GetJet earns triple the ACMI sector average: Here’s how its model delivers standout margins

August 6, 2025

GetJet Aviation Holdings reported on 6 August a net profit of €25.4 million on revenue of €184.3 million for the 2024 fiscal year.
These figures imply an EBITDA margin in the region of 13.8%, roughly three times the global airline industry average net margin of 3.6% reported by IATA in 2024.
Driving these results are several structural and strategic shifts that have repositioned GetJet from a lean ACMI operator into a vertically integrated aviation group. GetJet says its strong performance is a validation of its operational shift.

“This performance validates the strategic decisions we made in 2023,” said Darius Viltrakis, CEO of GetJet Aviation Holdings. “By founding Airhub Aviation, we deliberately chose to build up internal technical capabilities, giving us greater control over our operational pace.
“This approach has preserved both service flexibility and profitability, even as the industry faces mounting maintenance capacity constraints.”
How GetJet delivers the best profits in the ACMI industry
Over the past two years, GetJet has expanded beyond wet leasing into high-margin areas such as aircraft maintenance, component trading, asset management, and crew training.
The creation of Airhub Aviation has brought critical maintenance capabilities in-house, reducing reliance on external providers and enabling faster turnarounds and tighter cost control.
In March 2025, GetJet secured a 40-year lease from Lithuanian Airports for land at Vilnius International Airport, where it plans to build a state-of-the-art maintenance hangar dedicated to servicing its fleet. The project is estimated to be a €10 million, with the first maintenance operations expected to begin in 2028.

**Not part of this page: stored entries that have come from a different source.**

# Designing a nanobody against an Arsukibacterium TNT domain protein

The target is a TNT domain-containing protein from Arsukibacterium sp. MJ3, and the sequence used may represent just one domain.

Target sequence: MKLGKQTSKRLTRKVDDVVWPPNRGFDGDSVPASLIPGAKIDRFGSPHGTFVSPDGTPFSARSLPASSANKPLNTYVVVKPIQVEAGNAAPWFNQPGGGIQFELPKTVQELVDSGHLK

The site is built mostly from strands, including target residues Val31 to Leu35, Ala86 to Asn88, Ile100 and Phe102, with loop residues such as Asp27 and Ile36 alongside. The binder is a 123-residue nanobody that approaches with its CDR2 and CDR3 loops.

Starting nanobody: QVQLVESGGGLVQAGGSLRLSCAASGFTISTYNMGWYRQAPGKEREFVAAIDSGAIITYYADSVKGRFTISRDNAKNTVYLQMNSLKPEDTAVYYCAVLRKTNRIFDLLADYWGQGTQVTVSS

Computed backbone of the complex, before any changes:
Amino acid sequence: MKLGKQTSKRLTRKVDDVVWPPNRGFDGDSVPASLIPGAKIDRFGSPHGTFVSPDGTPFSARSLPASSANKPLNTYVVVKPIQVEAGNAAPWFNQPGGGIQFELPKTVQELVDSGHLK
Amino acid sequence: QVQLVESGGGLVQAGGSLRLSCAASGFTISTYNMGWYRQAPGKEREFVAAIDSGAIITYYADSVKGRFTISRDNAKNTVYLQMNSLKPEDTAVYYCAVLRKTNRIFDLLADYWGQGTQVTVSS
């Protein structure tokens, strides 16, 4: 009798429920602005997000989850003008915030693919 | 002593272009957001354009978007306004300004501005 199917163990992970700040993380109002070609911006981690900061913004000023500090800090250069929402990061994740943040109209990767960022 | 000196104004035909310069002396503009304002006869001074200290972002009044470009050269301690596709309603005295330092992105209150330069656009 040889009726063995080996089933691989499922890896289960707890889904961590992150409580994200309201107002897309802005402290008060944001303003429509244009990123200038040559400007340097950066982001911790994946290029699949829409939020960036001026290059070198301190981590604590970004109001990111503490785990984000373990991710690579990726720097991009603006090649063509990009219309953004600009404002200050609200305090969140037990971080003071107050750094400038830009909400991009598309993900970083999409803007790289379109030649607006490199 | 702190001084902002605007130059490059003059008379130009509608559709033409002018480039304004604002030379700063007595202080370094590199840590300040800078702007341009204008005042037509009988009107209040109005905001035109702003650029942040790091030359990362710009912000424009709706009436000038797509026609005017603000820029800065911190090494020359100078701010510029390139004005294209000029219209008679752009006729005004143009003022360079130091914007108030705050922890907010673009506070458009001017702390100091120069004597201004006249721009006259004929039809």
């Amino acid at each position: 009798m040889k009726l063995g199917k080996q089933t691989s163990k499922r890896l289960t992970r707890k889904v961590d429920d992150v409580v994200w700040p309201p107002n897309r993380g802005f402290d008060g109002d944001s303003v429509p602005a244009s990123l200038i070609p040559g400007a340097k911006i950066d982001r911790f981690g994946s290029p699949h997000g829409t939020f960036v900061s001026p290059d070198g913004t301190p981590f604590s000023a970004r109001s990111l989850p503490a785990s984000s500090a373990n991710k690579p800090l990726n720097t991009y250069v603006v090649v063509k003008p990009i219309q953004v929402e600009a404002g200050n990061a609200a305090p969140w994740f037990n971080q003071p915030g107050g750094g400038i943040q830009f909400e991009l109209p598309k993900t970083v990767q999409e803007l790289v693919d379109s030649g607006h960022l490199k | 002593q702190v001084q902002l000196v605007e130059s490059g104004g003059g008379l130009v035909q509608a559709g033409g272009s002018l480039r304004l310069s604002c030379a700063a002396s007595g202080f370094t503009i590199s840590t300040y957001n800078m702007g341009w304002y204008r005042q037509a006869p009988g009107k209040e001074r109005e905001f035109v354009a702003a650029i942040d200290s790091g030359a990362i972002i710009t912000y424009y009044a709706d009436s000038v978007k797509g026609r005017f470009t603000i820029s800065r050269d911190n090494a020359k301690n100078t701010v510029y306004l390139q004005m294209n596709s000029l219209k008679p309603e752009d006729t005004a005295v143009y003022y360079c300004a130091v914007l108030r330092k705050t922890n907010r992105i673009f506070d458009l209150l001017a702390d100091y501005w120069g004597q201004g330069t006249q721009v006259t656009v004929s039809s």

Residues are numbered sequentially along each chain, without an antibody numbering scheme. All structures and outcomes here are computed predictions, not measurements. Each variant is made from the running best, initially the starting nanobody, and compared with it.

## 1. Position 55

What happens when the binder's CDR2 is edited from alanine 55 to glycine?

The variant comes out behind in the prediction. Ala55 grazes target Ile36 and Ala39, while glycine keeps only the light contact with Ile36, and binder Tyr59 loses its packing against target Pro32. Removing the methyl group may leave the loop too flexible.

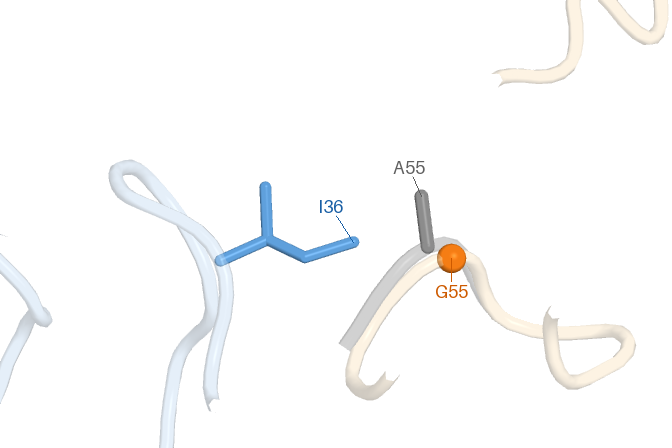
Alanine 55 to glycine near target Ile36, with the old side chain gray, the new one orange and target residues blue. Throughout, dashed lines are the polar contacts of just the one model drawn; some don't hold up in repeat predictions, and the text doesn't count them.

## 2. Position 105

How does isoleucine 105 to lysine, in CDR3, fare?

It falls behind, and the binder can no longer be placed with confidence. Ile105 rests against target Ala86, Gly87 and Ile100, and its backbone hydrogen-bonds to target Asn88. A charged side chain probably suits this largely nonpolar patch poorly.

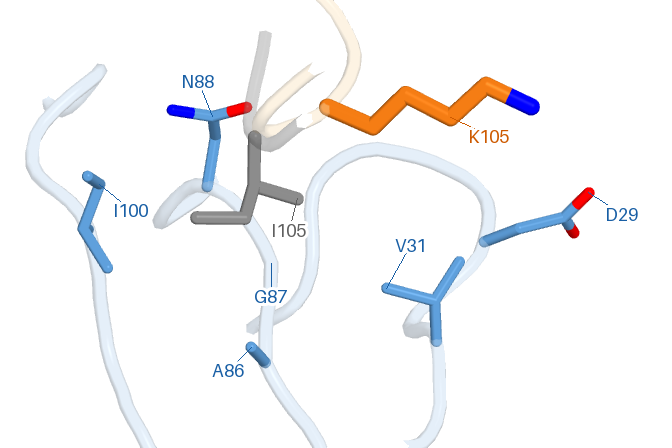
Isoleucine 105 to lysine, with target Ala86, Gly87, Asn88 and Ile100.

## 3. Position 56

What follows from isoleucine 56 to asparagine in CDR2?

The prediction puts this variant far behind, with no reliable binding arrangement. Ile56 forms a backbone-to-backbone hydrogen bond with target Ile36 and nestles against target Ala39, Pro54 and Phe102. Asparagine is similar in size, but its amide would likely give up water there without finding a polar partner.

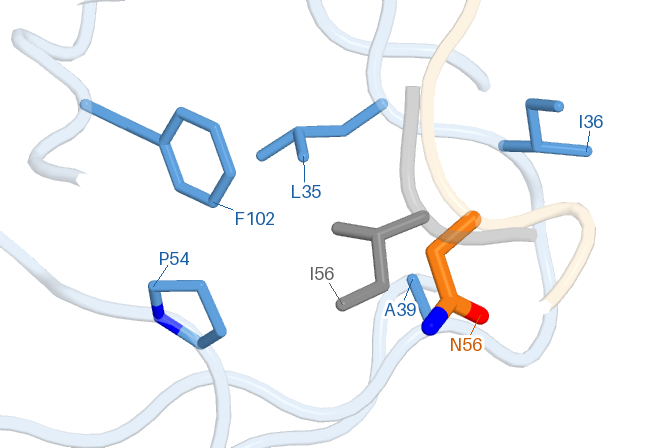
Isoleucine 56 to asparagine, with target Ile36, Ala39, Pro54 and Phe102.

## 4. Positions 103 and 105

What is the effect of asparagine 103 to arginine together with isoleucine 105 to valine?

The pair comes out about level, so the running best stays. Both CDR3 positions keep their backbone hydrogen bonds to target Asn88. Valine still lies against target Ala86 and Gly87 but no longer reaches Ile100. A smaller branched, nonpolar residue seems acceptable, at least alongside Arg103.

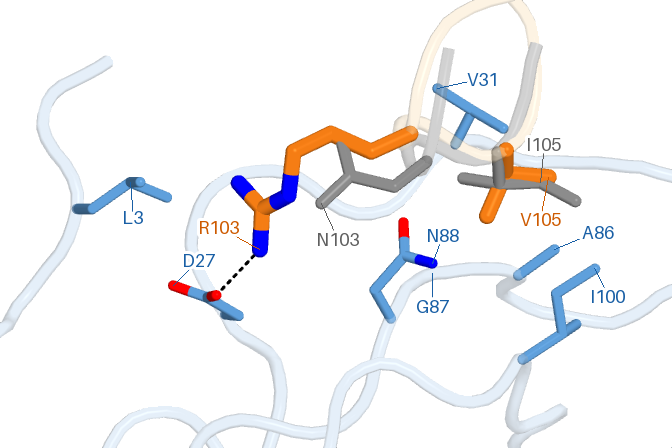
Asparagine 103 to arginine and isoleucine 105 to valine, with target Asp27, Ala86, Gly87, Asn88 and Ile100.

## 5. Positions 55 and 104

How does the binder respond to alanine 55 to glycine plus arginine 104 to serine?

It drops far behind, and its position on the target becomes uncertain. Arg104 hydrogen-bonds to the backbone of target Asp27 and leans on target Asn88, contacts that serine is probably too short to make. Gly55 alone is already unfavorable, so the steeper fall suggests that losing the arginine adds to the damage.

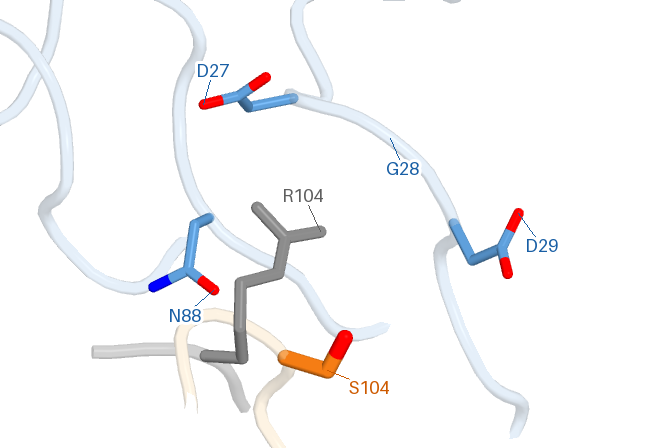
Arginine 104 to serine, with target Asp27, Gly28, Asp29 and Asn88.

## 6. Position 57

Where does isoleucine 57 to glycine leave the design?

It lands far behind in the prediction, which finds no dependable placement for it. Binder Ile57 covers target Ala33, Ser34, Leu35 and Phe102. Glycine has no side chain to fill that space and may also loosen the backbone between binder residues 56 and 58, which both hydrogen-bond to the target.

As part of Avia Solutions Group, GetJet also benefits from its multi-AOC structure, spanning Lithuania, Latvia, and Malta. This allows for greater operational flexibility and regulatory efficiency across regions.
This layered model has diversified revenue streams, improved fleet utilisation, and unlocked economies of scale that now distinguish GetJet from many of its single-focus ACMI peers.
GetJet is renowned for its ability to mobilise a fully crewed aircraft within 90 minutes, enabling it to command premium pricing for urgent deployments. For airlines facing delays or fleet gaps, that responsiveness translates into higher yields per aircraft hour.
ACMI leasing: Both lucrative and lifesaving
ACMI has become a lifeline for busy airlines as they try to navigate aircraft delivery delays and supply chain shortages around busy schedules.
But it’s helped struggling airlines to stay afloat too. Norse Atlantic began leasing its 787 Dreamliners to IndiGo earlier this year, and by next year, 75% of its fleet will be flying for the Indian airline. This gives Norse a little breathing space to drive down its $850 million in debt.

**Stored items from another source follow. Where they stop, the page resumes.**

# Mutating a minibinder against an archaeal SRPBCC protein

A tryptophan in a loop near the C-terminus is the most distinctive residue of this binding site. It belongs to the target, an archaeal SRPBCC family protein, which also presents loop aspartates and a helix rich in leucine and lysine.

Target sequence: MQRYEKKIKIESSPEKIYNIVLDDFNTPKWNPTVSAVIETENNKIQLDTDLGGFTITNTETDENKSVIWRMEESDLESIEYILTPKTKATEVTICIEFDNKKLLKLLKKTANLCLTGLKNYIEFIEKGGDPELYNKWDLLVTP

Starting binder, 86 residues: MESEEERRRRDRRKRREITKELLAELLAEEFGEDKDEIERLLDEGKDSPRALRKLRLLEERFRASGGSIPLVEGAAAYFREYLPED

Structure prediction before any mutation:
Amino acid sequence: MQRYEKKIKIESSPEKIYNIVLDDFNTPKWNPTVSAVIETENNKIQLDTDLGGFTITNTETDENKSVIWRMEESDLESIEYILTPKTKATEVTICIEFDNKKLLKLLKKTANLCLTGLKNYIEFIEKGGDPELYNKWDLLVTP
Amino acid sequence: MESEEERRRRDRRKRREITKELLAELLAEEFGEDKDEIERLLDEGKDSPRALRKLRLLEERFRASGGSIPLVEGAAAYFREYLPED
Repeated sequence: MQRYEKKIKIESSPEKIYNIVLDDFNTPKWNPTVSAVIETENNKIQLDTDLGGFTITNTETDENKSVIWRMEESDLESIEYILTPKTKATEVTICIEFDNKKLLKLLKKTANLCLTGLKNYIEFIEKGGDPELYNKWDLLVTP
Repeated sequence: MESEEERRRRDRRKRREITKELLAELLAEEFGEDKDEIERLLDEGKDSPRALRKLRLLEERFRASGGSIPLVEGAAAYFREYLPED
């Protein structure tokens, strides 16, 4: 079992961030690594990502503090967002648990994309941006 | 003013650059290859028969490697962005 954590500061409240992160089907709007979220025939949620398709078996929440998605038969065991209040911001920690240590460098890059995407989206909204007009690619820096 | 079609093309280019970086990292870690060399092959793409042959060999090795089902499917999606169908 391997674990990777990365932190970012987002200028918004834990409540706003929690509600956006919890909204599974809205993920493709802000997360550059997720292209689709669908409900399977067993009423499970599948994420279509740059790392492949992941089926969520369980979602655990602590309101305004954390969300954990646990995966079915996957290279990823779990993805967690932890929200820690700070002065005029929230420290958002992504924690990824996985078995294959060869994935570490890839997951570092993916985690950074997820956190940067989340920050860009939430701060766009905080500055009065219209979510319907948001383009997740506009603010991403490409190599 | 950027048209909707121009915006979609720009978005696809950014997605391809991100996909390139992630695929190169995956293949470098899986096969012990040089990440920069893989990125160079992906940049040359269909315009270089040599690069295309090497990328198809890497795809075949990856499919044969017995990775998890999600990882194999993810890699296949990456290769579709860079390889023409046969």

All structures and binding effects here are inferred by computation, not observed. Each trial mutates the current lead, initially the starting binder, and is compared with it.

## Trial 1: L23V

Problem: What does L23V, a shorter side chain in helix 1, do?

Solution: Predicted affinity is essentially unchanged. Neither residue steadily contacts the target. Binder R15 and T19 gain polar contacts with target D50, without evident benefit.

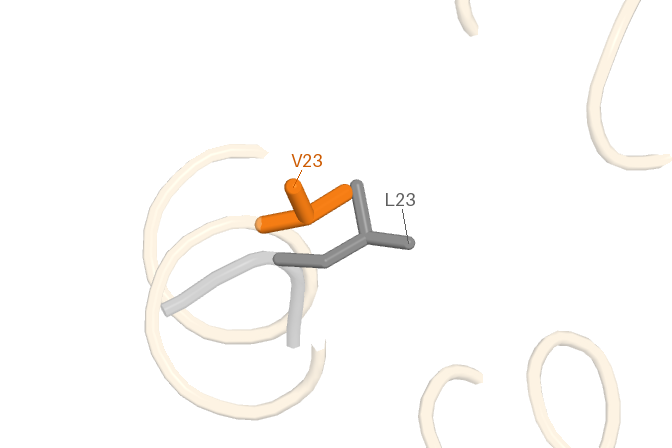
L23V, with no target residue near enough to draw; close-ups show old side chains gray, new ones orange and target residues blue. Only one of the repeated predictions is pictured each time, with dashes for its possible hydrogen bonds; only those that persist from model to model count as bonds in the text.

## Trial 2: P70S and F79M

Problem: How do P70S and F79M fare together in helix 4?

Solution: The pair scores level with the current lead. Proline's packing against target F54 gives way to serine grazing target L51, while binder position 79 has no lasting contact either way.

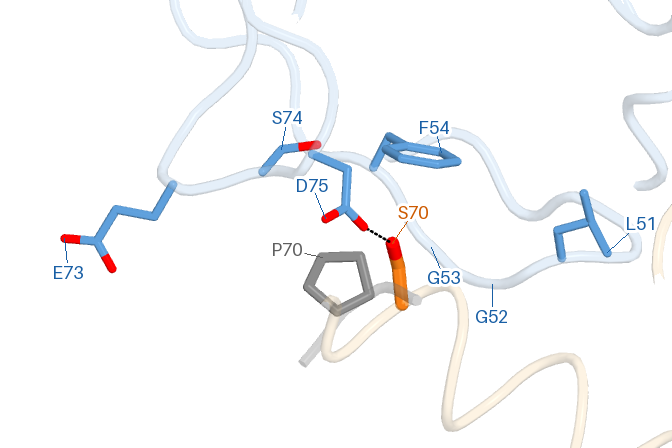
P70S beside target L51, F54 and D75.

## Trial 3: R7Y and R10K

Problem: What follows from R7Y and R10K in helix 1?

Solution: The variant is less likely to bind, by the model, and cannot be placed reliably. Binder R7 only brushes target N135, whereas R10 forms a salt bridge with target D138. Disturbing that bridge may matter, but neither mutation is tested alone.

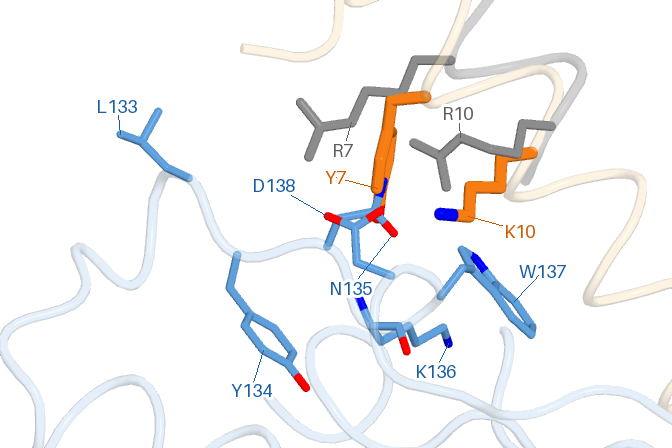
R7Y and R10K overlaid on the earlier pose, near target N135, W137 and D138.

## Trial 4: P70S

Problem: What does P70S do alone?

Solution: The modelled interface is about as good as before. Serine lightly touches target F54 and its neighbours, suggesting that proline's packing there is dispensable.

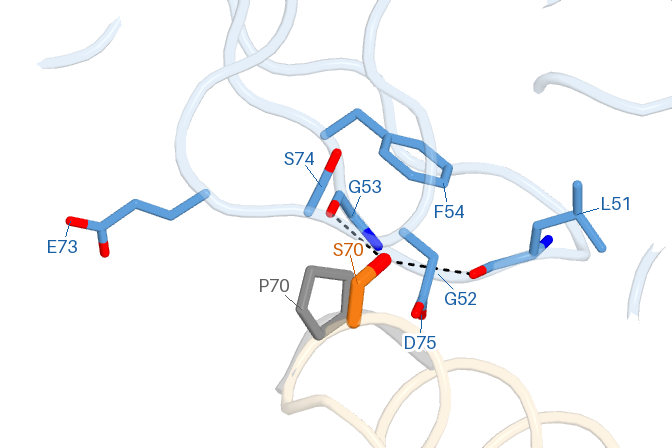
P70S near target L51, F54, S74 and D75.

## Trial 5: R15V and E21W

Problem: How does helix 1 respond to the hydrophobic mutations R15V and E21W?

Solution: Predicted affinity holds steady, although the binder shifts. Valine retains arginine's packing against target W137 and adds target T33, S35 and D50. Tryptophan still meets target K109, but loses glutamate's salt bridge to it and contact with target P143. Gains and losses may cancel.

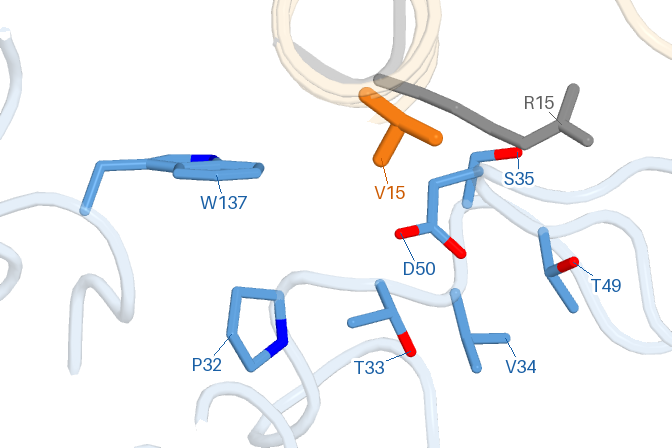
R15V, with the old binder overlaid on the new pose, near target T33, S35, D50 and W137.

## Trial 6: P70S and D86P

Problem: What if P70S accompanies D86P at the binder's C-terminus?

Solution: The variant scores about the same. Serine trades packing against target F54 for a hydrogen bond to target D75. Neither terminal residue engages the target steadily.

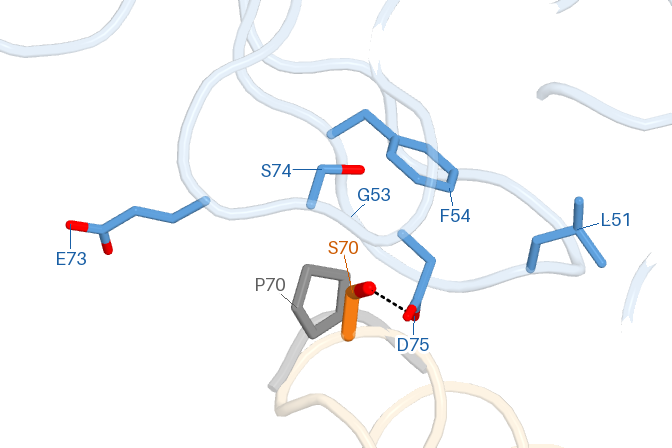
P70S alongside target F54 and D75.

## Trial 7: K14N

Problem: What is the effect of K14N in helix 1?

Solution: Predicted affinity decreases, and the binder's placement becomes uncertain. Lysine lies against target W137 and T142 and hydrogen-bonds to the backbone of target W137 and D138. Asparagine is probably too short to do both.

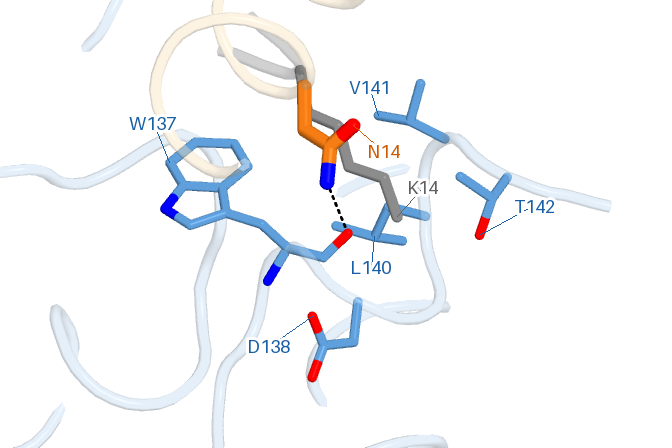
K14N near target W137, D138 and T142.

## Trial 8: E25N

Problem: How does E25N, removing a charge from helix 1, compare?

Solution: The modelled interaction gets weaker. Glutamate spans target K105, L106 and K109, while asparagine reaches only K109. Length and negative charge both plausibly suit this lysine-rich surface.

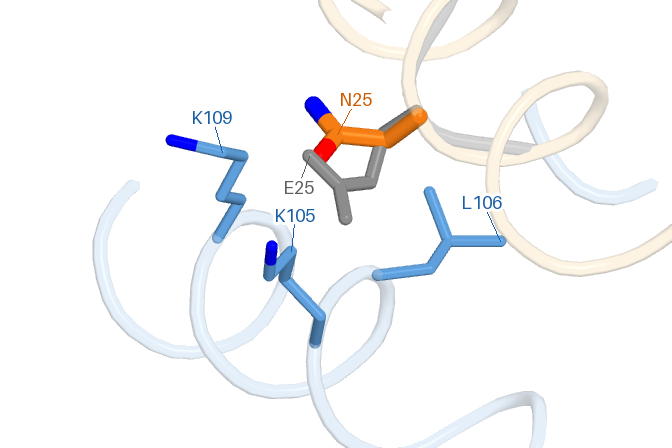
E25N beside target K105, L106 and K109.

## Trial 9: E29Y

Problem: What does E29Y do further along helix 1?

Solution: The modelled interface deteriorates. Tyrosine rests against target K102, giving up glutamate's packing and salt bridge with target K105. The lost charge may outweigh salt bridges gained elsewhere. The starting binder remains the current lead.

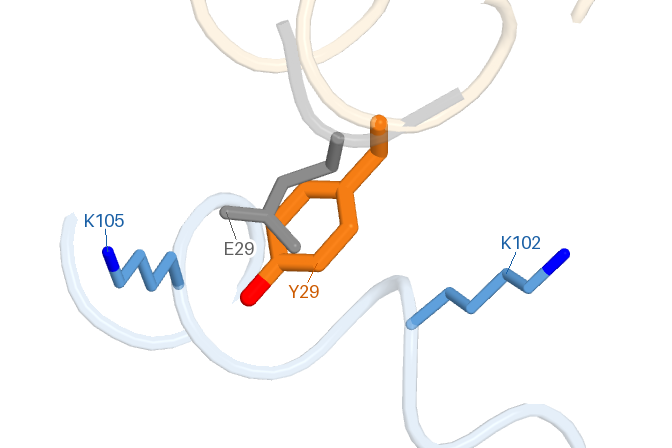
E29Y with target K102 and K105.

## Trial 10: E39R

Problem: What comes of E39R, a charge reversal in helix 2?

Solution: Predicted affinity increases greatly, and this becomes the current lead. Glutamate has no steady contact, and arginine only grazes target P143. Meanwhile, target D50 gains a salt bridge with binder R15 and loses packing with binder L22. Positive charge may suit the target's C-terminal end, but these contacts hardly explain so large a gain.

For pure ACMI airlines like GetJet, the competition is fierce. From a relatively niche market 20 years ago, ACMI has become a core part of the global fleet management strategy, with an estimated 60-80 companies in the space.
Market research forecasts that ACMI leasing will continue to grow, from a current valuation of $5.5 billion to between $8 and $10 billion by the end of the decade.
With companies like GetJet shaking up the model by combining business lines, it shows that even in this crowded marketplace, there’s still room for innovation.